What is Lockheed Martin proposing to do?

The company currently has a roughly half-scale experimental device, and says that it is now gearing up to produce a compact 100-megawatt reactor. The small scale means that the team can design, build and test reactors in annual cycles, says project leader Tom McGuire. The goal is to have a prototype in five years that can sustain short-term reactions — lasting perhaps 10 seconds — and a commercially viable product that can compete with coal-fired power plants in 10 years.

What would it mean if the company succeeds?

By mimicking the stars and harnessing the energy that is released when hydrogen isotopes fuse into helium at high temperatures, the reactor could provide a virtually limitless supply of clean, climate-friendly power.

Simply developing a reactor that can sustain a reaction and generate significant quantities of energy would invite a Nobel prize. Developing a reliable 100-megawatt fusion reactor that can be built at or below the price of coal-fired power plants would fundamentally transform the global energy sector, and with it the global economy.

How does the technology differ?

The minimal information that has been released so far makes that difficult to determine. The bulk of the work on fusion today, including the international ITER project in southern France, focuses on the tokamak design, which uses multiple sets of electromagnets wound around a toroidal chamber to confine the hot plasma. McGuire says that his team has taken the best ideas from several designs and mashed them into a new compact design that uses electromagnets to confine the plasma within a more compact oval-shaped chamber.

What do the experts think?

Although nearly everybody is pleased to see an industrial giant such as Lockheed Martin jump into the fusion fray, academics remain sceptical. Lockheed has yet to release any data from its initial experiments. And without more details, nobody can work out how this design differs from predecessors that have been tried and abandoned in decades past.

“It’s hard to tell the man on the street anything from a scientific point of view,” says Stewart Prager, director of the Department of Energy’s Princeton Plasma Physics Laboratory in New Jersey. “It’s not clear what their science claims are.”

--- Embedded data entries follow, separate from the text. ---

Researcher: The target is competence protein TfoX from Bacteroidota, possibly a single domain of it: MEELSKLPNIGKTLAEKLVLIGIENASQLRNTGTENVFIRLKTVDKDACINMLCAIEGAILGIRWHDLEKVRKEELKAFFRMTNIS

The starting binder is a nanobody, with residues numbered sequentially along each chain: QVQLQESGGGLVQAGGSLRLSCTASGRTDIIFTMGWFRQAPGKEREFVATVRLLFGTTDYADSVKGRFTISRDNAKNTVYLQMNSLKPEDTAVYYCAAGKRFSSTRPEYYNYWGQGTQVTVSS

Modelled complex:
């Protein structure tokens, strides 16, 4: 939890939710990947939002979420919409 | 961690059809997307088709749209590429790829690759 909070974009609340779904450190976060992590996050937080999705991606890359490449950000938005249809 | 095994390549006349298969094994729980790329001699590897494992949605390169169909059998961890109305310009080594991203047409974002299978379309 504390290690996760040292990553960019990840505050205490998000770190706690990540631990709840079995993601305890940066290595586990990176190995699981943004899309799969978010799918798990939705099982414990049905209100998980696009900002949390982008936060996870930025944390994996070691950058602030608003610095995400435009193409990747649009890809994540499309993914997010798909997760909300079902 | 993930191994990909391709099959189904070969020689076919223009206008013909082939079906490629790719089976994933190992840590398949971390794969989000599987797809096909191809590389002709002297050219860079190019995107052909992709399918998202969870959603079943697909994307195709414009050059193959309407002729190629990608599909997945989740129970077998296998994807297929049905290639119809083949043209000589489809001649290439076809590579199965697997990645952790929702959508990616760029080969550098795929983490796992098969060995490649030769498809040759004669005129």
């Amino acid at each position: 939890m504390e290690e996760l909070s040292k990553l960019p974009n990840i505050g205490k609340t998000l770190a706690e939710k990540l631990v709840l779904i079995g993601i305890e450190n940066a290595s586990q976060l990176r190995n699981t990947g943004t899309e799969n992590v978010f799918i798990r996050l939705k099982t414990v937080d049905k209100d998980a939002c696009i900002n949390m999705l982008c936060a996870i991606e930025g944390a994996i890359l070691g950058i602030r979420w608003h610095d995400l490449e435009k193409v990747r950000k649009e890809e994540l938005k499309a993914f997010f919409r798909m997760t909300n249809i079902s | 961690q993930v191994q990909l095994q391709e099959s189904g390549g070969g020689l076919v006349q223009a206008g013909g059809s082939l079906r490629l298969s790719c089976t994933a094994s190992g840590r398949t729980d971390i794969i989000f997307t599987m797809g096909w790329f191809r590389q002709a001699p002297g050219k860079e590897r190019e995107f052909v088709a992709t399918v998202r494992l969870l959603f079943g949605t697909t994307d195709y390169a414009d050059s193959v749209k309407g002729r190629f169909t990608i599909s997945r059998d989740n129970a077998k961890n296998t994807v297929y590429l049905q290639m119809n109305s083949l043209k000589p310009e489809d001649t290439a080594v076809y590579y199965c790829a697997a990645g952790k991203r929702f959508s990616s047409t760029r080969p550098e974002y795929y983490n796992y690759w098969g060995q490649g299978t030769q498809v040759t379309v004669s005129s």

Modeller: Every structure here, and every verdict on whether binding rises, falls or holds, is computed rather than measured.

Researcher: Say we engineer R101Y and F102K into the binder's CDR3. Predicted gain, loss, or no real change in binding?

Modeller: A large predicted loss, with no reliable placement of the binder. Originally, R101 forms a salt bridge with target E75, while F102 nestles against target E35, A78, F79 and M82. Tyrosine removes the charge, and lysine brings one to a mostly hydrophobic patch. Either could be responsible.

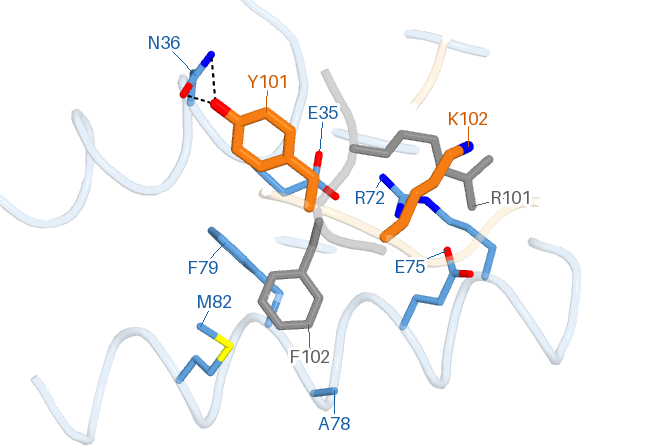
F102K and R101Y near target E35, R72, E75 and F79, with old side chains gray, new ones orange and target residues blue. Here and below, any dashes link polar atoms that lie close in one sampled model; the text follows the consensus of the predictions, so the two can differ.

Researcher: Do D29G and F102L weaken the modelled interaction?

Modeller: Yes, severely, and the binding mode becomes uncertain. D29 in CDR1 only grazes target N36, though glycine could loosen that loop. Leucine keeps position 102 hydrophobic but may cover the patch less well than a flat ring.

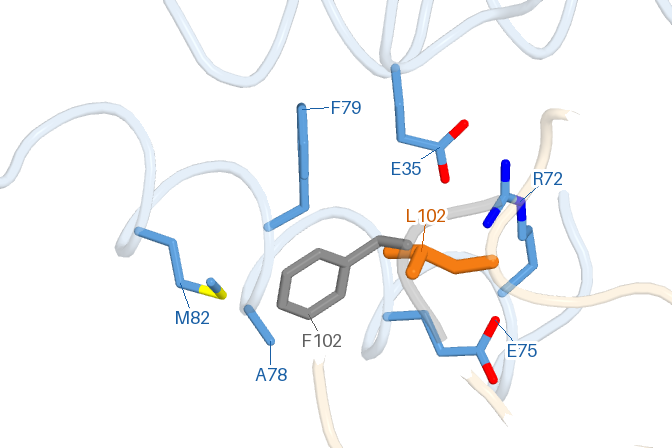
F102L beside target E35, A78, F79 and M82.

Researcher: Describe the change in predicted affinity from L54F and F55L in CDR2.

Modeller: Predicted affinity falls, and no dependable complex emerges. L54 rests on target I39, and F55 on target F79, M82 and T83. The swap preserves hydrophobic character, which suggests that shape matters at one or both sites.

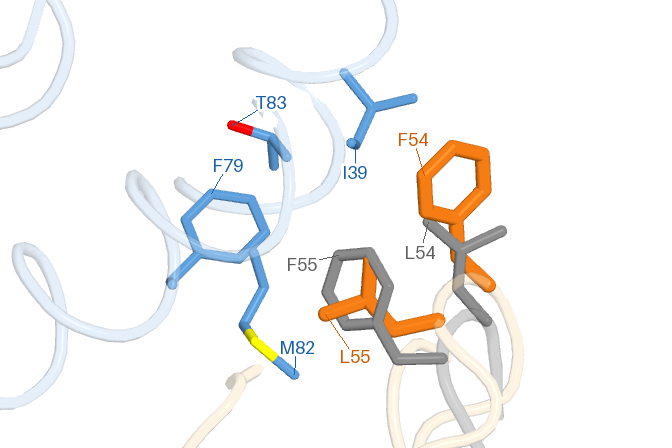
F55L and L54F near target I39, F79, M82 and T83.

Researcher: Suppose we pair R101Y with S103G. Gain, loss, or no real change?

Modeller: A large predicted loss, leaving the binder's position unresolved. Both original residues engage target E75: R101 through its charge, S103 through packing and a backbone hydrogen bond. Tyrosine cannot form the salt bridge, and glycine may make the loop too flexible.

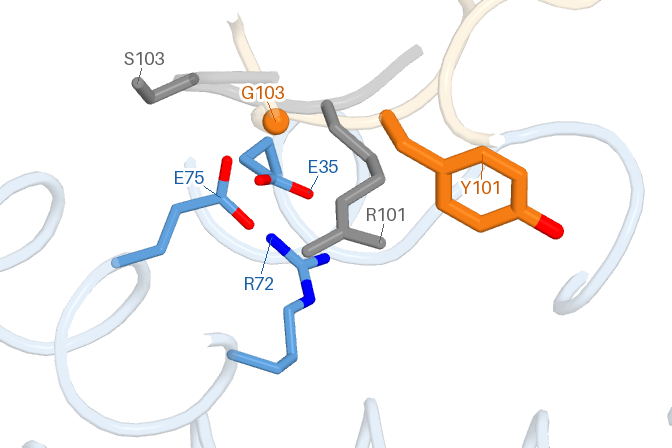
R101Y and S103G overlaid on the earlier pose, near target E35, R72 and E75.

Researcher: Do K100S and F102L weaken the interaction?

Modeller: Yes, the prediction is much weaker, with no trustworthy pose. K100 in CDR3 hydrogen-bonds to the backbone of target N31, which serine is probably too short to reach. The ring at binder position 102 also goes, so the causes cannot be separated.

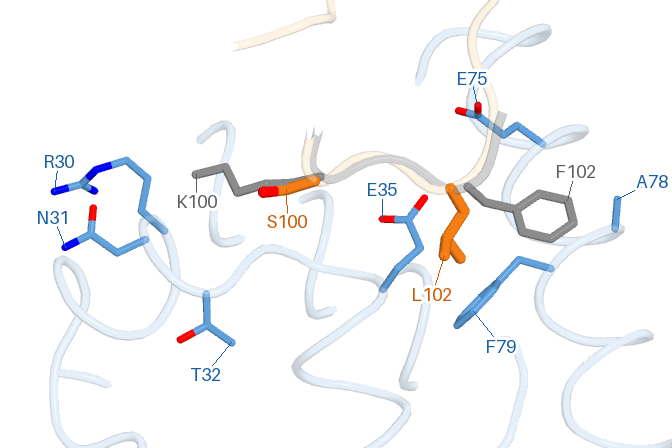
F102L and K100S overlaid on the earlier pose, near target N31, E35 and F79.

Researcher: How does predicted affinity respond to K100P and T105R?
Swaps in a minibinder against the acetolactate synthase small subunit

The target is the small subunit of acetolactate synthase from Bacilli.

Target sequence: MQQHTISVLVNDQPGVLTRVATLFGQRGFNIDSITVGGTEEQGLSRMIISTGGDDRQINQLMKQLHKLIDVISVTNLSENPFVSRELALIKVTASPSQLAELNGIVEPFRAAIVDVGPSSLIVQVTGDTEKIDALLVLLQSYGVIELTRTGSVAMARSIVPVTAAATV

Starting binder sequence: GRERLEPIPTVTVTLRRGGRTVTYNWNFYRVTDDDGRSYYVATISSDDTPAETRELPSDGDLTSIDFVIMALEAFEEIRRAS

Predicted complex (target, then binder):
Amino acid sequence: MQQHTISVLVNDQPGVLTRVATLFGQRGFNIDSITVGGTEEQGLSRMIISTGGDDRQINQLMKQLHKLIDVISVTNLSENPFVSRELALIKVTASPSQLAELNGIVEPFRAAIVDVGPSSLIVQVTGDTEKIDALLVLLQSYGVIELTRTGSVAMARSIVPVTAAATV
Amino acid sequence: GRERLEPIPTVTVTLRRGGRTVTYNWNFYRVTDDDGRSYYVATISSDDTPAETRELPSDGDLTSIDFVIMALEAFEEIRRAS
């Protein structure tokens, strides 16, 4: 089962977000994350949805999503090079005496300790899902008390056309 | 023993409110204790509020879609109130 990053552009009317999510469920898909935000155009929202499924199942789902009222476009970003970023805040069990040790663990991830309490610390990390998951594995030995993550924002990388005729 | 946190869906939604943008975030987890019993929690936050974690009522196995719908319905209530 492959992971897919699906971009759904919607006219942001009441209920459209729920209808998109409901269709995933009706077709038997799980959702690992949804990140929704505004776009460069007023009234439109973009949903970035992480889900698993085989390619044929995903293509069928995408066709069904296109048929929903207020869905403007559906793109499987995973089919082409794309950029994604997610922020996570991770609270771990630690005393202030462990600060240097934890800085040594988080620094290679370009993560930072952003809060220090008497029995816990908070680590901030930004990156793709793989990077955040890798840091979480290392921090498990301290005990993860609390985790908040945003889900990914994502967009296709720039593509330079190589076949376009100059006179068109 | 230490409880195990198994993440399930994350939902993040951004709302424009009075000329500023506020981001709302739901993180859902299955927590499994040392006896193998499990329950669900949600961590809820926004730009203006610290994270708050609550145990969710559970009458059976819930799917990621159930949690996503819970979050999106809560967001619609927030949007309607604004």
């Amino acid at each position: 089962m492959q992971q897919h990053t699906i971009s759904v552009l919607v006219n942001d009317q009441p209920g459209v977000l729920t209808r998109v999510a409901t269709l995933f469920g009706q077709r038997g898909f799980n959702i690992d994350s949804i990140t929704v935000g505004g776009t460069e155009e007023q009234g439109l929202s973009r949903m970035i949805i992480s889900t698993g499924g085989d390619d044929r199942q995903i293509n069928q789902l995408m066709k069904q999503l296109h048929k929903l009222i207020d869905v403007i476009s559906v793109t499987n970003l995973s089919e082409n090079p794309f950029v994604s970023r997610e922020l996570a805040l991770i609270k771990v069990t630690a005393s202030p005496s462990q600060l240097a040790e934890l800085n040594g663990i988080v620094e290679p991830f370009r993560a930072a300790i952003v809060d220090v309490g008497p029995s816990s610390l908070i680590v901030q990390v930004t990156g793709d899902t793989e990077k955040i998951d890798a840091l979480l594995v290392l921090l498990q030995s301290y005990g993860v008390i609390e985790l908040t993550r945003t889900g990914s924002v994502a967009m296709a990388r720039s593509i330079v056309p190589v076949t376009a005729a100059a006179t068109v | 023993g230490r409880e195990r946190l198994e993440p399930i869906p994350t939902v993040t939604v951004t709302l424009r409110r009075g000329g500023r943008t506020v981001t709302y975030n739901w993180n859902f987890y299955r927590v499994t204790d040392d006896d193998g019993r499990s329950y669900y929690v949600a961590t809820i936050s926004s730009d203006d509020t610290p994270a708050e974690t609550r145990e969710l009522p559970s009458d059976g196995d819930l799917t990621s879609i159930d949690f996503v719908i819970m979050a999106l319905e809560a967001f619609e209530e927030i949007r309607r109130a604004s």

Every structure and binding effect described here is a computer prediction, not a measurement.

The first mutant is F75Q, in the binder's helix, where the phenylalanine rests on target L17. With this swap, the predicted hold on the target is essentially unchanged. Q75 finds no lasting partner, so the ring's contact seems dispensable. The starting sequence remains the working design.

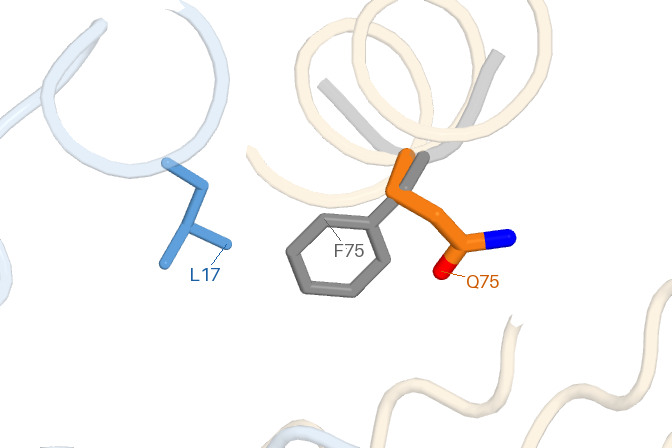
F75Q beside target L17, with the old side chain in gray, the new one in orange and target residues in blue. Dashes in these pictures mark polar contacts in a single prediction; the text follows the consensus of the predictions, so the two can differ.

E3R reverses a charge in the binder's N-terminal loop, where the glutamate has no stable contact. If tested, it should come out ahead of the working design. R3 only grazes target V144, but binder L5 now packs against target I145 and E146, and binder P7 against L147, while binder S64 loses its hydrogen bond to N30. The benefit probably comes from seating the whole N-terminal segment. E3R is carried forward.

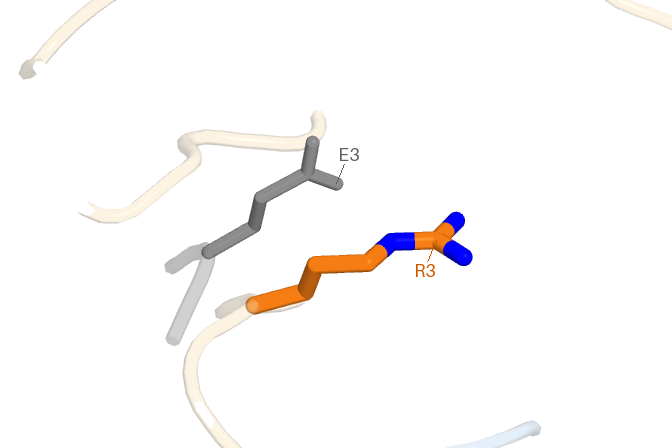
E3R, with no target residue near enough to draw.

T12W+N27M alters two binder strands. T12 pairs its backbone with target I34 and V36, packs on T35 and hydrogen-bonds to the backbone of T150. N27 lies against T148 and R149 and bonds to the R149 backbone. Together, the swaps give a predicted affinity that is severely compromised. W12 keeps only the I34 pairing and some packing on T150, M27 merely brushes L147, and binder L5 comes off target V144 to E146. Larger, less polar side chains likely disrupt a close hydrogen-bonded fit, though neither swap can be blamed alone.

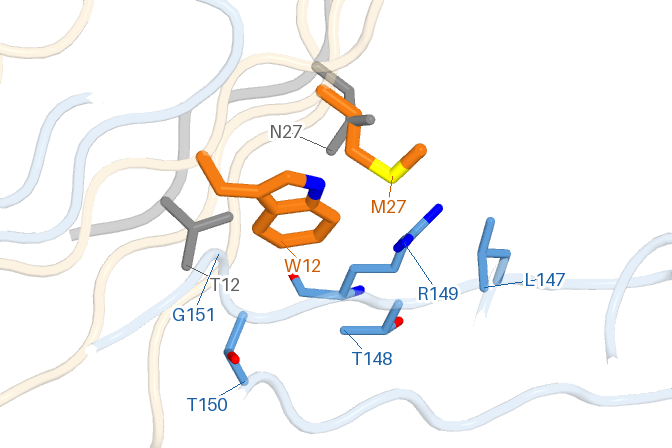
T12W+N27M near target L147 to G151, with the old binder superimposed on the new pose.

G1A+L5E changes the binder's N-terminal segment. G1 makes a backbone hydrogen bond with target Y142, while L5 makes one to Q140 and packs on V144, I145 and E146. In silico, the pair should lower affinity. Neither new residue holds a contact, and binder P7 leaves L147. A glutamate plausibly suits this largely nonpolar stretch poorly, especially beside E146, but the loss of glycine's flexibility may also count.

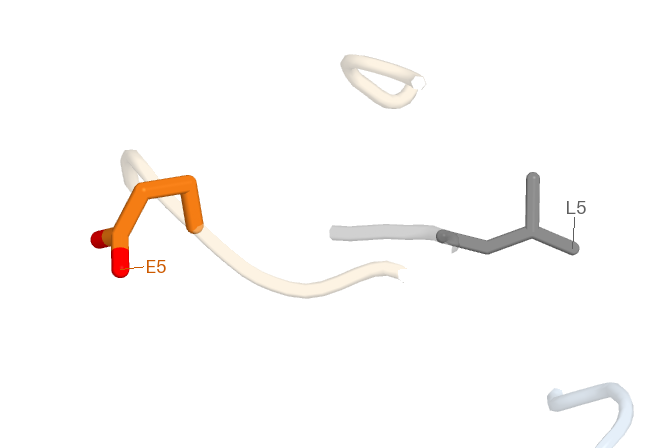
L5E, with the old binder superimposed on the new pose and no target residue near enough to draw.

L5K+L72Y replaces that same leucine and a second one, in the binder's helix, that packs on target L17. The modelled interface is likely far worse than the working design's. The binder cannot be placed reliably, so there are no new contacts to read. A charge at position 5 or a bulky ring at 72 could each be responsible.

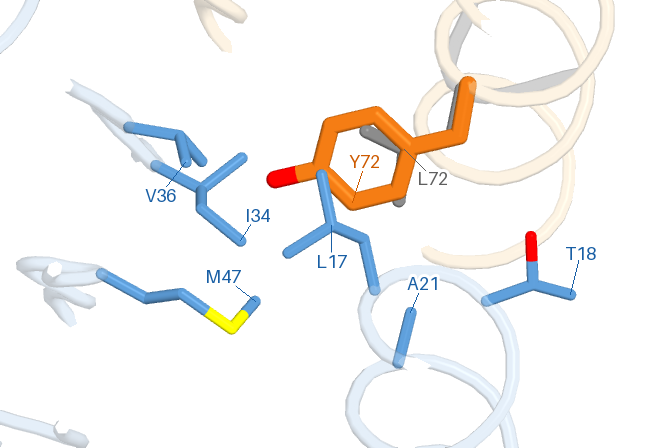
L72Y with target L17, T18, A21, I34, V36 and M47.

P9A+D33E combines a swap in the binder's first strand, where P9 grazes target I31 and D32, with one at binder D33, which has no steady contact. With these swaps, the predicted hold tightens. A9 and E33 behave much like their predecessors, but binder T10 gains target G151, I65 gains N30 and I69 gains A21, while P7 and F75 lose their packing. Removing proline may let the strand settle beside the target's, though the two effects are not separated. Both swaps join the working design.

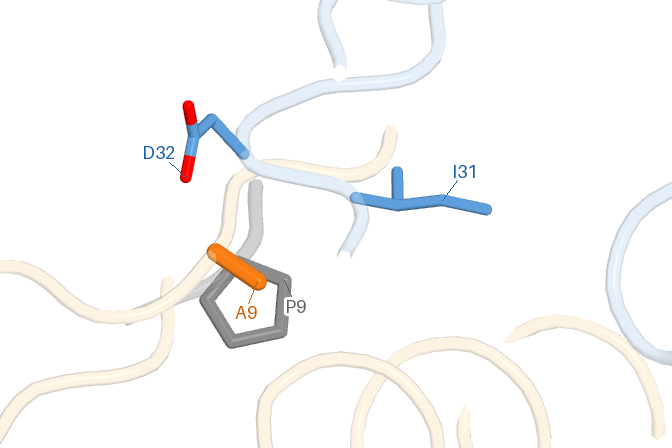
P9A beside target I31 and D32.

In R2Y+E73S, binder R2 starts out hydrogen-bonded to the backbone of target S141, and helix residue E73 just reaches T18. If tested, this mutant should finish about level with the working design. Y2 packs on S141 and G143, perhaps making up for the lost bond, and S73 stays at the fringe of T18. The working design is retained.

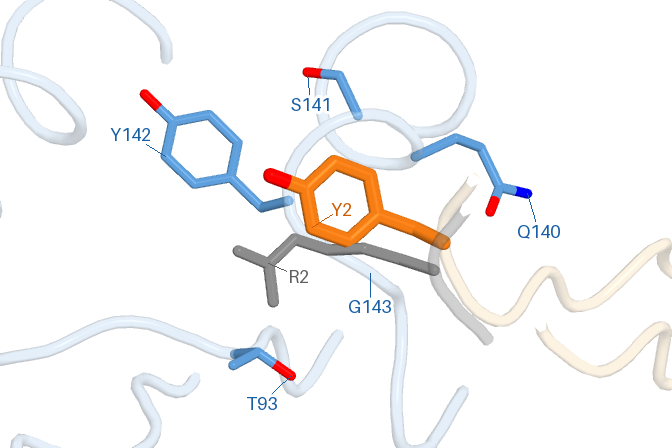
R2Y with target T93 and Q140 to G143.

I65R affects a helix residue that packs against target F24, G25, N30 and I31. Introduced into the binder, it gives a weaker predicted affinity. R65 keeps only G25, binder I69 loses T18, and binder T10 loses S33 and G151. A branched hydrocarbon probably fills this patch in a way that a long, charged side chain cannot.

Why announce the plans now?

Lockheed Martin has applied for a number of patents, and McGuire says that this week’s announcement was intended to get out in front of that process and ensure that people have the right context when those patents come through. Moving forward, he says that the team will be publishing its results in peer-reviewed journals.

“This is going to be conducted in the open,” he says.

What challenges lie ahead?

The first challenge is to show that the reactor can contain the plasma at high enough temperatures and densities to generate a sustained fusion reaction that generates more energy than it consumes. McGuire calls this “the big Nobel-prize moment”. According to Lockheed’s schedule, that moment should arrive in five years' time.

Then it will be time to shift into materials and operations. These fusion reactions generate powerful neutrons, and the reactor must be able to not only withstand the damage they cause but also harness the heat that is released in the process to drive a generator. McGuire acknowledges that the team has a long way to go, but says that there is a clear stepwise path forward.

Having watched numerous breakthrough concepts tank during development, others are less sanguine.

“There are just so many questions in going from a small experiment to a power plant,” says Stephen Dean, president of Fusion Power Associates, an advocacy group based in Gaithersburg, Maryland. “One has to be extremely sceptical about whether the whole thing is going to hold up once all of the details come out.”